Aim of the task:
Among the lines of the records below, copy those that hold the word "near".

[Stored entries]
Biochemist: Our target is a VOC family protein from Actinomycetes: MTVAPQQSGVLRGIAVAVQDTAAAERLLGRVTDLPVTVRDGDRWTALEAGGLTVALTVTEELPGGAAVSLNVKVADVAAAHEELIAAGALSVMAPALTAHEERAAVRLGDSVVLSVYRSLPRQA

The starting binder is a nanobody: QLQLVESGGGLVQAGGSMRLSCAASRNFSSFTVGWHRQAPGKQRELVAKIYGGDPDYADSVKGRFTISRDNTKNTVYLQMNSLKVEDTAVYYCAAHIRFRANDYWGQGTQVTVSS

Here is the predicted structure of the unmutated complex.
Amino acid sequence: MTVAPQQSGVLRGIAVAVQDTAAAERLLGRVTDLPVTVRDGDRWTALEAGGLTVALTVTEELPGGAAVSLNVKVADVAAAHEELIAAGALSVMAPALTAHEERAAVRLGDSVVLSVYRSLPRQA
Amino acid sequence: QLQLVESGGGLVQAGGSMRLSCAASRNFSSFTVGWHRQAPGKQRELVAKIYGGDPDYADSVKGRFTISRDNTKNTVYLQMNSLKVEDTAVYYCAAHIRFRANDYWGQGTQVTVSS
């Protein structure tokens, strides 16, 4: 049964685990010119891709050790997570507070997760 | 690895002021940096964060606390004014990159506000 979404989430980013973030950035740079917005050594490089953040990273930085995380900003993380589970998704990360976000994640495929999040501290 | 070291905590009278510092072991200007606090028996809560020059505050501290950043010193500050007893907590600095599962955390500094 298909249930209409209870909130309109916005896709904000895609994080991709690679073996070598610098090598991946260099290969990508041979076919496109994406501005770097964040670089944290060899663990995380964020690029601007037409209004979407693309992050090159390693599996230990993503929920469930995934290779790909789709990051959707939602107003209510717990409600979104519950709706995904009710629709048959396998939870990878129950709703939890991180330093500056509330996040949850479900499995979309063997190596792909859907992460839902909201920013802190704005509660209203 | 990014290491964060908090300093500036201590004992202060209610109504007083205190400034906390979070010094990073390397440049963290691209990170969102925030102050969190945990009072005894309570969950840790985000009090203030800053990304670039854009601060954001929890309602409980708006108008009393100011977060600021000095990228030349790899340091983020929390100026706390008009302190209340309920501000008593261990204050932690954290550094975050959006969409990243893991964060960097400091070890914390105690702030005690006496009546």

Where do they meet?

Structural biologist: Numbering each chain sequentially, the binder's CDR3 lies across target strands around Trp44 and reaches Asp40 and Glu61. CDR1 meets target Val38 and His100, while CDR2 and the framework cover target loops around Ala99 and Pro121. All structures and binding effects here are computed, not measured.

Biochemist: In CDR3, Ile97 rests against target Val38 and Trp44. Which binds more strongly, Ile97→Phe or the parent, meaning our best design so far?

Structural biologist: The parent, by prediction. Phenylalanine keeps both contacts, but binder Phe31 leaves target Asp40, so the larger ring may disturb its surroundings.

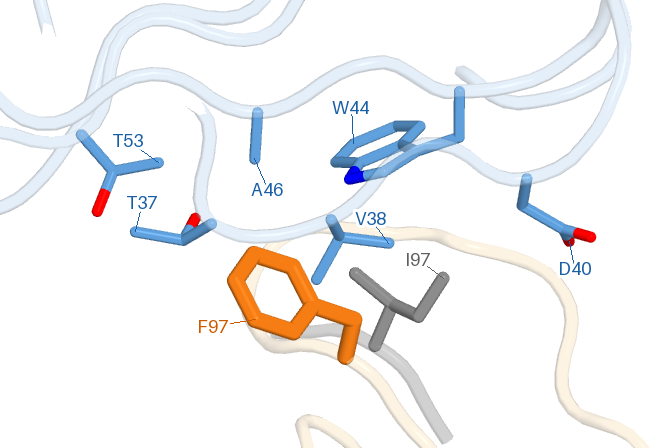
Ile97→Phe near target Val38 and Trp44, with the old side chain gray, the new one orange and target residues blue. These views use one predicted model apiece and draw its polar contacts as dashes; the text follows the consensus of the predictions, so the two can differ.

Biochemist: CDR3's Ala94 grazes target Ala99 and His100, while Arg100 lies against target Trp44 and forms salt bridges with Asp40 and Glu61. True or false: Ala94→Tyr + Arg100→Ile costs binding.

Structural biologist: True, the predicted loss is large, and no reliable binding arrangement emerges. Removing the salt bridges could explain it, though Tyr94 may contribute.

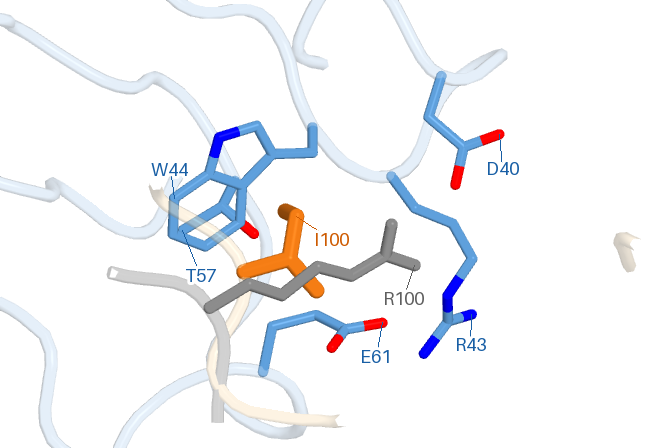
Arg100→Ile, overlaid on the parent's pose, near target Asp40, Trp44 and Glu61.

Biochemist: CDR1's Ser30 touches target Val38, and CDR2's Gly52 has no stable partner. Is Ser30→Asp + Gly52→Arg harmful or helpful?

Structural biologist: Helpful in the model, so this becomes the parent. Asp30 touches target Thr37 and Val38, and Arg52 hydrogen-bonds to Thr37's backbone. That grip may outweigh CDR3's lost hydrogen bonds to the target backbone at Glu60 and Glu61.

Expected answer:
Ile97→Phe near target Val38 and Trp44, with the old side chain gray, the new one orange and target residues blue. These views use one predicted model apiece and draw its polar contacts as dashes; the text follows the consensus of the predictions, so the two can differ.
Arg100→Ile, overlaid on the parent's pose, near target Asp40, Trp44 and Glu61.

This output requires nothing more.